“Hailey’s Law” Goes Back to Legislative Session Next Tuesday


Lawmakers will make a push next Tuesday morning to get “Hailey’s Law” onto the Governor’s desk.   
This will be another attempt to pass the proposal, after the last couple of years have seen it fall short of the finish line in the legislative process. The is bill centered around speeding up the issuance of amber alerts.

Representative Curtis Trent (R-Springfield) has been one of the bigger forces behind “Hailey’s Law”, named after 10-year-old Hailey Owens who was kidnaped, raped, and murdered by Craig Wood in 2014. 

The goal behind the proposal is to cut down the time it would take to issue an Amber Alert 

“People recognize the need for that. To me, it is common sense,” Trent says. “First it requires that the police systems be integrated digitally with the Amber Alert systems.” 

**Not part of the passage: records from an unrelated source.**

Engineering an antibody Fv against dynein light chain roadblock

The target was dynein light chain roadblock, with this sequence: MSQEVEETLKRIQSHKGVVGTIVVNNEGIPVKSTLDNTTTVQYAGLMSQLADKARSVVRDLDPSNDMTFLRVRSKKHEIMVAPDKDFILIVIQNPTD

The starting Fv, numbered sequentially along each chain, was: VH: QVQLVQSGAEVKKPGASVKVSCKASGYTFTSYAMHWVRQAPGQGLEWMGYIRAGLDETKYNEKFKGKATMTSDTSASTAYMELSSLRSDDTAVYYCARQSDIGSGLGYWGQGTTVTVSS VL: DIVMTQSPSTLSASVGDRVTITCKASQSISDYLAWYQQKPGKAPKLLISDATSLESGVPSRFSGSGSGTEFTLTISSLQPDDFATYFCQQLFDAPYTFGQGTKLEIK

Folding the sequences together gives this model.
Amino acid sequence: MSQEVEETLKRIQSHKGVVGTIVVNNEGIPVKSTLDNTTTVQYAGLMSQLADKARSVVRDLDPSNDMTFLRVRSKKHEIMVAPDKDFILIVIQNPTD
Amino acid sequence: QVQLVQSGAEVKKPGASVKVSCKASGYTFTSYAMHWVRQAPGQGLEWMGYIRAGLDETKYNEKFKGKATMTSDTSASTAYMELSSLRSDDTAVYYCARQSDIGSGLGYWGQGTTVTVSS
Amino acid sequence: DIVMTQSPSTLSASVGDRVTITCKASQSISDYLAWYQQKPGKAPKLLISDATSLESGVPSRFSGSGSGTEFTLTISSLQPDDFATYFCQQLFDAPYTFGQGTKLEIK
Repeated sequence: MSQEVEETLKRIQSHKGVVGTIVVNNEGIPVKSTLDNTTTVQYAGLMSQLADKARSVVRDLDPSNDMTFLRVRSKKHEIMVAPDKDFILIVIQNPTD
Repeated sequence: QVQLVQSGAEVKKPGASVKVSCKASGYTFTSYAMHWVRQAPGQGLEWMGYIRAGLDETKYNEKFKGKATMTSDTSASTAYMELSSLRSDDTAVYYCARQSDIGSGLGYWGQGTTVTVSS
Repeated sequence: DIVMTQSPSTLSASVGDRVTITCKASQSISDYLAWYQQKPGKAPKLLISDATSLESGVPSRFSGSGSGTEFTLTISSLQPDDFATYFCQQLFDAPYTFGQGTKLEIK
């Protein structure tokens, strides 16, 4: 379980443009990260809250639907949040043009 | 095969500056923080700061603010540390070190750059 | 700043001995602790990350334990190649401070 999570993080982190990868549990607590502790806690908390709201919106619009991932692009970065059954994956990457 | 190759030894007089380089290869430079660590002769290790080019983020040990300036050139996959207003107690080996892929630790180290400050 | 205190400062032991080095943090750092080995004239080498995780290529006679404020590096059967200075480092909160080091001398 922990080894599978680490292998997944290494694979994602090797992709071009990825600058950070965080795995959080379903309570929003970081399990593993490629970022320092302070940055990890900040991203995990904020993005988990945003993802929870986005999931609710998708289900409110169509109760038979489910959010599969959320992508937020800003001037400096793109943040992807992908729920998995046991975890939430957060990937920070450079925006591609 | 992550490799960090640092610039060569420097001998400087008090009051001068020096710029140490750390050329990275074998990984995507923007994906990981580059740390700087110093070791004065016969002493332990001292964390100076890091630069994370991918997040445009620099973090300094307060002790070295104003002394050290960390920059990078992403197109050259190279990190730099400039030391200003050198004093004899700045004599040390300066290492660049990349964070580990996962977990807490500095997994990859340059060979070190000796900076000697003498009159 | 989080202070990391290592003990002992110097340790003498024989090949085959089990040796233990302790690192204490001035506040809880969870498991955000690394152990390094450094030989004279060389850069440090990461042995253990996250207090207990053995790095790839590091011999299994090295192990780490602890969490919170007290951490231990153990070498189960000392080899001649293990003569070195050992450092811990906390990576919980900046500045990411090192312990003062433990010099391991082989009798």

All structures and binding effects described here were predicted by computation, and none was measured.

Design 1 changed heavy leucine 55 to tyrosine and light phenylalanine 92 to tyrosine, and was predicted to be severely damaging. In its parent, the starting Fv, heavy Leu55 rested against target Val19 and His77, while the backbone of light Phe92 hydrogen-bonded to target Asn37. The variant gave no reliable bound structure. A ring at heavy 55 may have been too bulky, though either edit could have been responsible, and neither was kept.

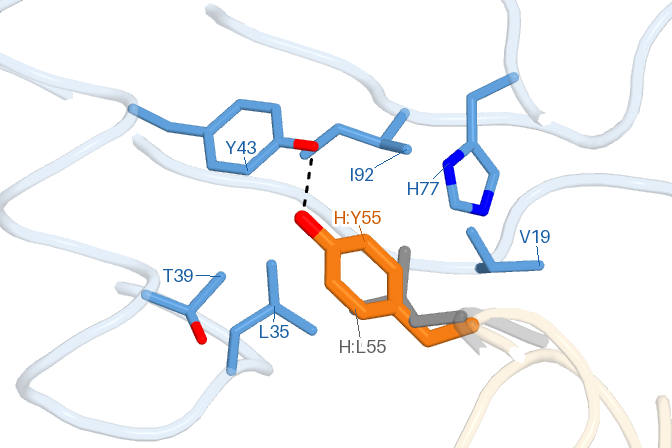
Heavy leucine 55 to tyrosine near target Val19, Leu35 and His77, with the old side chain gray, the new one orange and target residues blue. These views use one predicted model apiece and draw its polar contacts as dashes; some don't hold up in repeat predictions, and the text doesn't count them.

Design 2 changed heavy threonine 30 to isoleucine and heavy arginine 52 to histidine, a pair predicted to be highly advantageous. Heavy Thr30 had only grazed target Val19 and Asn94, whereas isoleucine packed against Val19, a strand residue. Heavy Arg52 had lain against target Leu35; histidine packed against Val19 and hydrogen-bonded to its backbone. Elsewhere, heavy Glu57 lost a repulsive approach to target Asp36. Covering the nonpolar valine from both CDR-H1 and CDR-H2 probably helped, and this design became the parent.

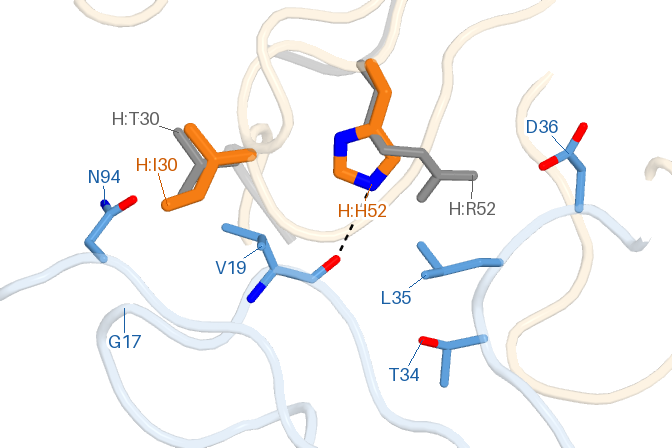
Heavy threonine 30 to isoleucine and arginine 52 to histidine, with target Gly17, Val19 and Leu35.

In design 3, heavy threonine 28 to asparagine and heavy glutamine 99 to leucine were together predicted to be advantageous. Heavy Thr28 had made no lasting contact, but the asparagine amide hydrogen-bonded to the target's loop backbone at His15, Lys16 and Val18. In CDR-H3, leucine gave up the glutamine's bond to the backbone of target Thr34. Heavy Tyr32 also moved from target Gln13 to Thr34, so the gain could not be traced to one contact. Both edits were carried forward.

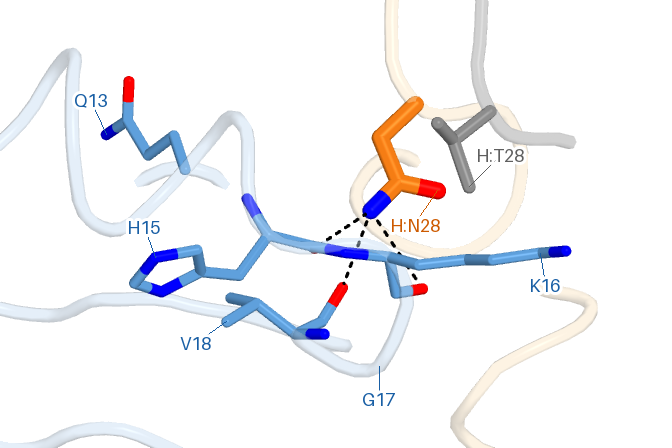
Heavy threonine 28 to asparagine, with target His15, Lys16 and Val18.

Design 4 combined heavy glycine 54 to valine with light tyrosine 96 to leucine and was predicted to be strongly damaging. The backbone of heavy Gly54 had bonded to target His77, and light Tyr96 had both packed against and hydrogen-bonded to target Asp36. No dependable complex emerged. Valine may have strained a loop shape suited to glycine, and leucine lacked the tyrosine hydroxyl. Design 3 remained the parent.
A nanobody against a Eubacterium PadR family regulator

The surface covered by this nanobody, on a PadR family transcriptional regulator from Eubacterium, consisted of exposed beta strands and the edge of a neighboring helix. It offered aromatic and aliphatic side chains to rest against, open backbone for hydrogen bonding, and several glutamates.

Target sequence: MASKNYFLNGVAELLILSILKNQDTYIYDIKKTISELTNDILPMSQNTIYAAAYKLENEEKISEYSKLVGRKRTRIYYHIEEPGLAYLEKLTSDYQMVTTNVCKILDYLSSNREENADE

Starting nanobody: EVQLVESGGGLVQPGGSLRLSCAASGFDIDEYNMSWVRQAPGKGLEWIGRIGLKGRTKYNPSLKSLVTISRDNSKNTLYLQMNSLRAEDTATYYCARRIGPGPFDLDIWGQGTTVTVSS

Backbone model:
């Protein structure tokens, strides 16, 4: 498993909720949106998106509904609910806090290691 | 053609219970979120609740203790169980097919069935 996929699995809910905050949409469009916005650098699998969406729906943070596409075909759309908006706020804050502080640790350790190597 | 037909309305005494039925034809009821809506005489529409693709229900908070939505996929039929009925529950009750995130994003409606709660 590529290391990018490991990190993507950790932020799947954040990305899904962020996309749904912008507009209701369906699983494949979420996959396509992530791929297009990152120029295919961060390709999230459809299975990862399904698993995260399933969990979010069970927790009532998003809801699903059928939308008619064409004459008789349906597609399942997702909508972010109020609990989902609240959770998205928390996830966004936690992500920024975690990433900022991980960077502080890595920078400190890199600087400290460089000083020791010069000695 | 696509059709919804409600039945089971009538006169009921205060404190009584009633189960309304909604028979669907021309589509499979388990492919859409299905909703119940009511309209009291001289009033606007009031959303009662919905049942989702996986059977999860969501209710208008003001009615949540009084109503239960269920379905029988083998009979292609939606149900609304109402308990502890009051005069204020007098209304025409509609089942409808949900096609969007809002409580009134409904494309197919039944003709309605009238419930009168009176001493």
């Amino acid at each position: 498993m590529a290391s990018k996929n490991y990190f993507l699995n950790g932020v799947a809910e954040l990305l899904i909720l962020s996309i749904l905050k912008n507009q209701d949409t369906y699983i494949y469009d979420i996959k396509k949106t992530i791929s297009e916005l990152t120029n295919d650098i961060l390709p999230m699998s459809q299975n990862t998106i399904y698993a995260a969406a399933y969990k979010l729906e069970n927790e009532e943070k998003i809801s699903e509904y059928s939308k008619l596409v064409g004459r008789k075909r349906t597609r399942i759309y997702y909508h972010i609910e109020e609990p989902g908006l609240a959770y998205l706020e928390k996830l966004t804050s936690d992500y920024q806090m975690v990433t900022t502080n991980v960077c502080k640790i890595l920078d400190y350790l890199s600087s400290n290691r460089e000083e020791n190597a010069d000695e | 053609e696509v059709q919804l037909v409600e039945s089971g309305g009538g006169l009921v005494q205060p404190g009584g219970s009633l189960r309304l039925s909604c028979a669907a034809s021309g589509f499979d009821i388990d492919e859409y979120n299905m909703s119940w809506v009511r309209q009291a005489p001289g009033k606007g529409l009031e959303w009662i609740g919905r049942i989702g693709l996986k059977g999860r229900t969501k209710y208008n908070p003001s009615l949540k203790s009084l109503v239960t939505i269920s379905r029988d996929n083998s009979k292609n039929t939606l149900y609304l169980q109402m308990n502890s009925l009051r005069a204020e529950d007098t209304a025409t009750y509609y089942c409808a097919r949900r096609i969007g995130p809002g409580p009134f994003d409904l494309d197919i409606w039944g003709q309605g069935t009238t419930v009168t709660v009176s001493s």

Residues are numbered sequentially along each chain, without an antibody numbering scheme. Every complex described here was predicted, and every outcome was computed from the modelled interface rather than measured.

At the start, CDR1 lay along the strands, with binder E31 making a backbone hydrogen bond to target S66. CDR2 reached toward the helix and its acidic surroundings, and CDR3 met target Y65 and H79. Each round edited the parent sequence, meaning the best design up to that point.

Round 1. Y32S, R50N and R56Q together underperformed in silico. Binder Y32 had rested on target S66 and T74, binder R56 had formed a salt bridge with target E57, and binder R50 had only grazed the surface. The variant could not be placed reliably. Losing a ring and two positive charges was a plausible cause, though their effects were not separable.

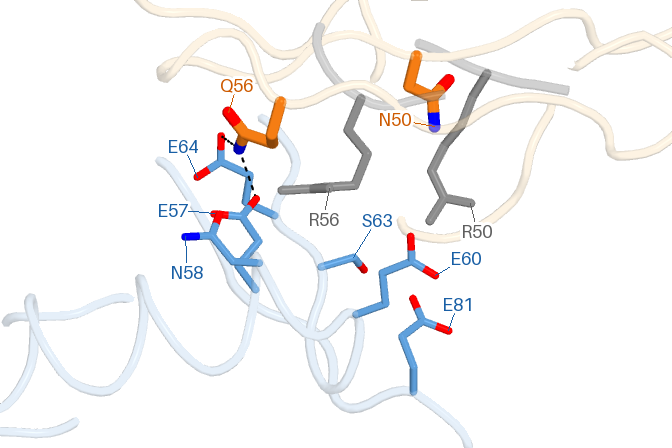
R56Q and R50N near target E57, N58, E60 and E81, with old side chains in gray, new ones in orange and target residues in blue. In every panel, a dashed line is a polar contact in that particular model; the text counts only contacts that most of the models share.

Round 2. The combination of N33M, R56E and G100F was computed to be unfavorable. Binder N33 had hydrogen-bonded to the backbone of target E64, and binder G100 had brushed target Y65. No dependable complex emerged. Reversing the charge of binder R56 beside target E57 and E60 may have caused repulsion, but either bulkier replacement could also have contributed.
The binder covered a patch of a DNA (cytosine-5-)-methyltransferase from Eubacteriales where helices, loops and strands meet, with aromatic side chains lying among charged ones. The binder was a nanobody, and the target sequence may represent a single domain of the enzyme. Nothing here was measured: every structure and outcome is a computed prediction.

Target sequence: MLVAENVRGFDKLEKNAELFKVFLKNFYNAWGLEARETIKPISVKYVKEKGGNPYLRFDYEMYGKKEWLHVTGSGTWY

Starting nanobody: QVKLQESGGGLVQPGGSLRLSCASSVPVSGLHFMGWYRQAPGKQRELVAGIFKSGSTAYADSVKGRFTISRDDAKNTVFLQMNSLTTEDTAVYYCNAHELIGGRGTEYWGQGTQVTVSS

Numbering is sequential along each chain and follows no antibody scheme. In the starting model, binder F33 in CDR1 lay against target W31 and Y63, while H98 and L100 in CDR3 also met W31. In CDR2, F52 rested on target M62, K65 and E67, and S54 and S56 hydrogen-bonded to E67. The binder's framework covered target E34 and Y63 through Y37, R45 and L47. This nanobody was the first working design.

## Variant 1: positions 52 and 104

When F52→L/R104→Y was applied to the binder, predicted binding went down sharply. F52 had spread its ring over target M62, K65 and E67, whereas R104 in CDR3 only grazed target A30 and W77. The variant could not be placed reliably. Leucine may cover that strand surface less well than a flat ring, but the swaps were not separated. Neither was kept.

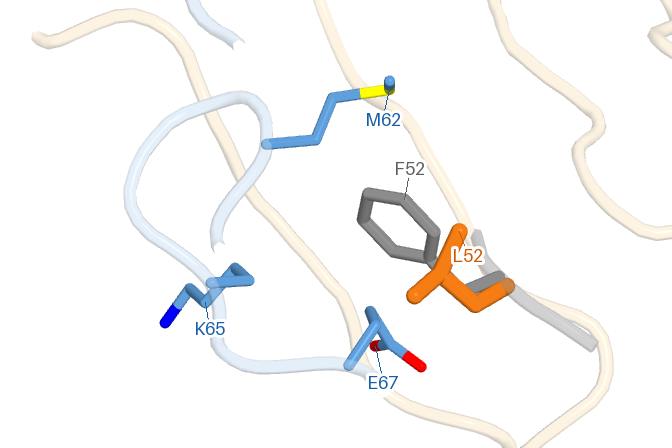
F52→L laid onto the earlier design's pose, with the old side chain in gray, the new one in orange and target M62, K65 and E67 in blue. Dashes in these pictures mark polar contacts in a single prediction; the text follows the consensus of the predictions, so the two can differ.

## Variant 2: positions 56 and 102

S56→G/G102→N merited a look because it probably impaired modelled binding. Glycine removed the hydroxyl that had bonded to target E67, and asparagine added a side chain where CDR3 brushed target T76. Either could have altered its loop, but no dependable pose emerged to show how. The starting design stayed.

This means that an officer could issue an amber alert from their own vehicle if need be. Another requirement would be that the oversight board for the amber alert system would meet annually to discuss the progress of the law. 

“They would evaluate how well the system is working to try and identify any additional areas of improvement that we can find,” says Trent.  

Representative Trent says that cutting out a few steps to issue the alert is crucial for more positive outcomes. 

“Under the old system, a lot of times in order for a police officer to issue an amber alert  there had to be a physical form filled out, and it would have to be faxed to a central location or they would have to make a phone call. Each time you have an additional step, you add time,” Trent explains.  

Time is precious in Amber Alert situations. One person that has gone on record supporting Hailey’s law is the father of Craig Wood.

Back in February of last year, Jim Wood explained how he thinks getting the word out faster could have changed things. 

“The Amber Alert was not released for 2 ½  hours and where my deep involvement and my deep emotion is on that evening I was within walking distance of Craig’s house,” Wood said. “If the authorities would have made any contact with me and asked me something if I knew where Craig lived, I could have walked to his house.”

Even though the proposal has not become law yet, Representative Trent had praise for police for implementing the changes that this legislation would bring, even without them being required at this point. 

Earlier this month, Craig Wood was sentenced to death for Hailey’s murder.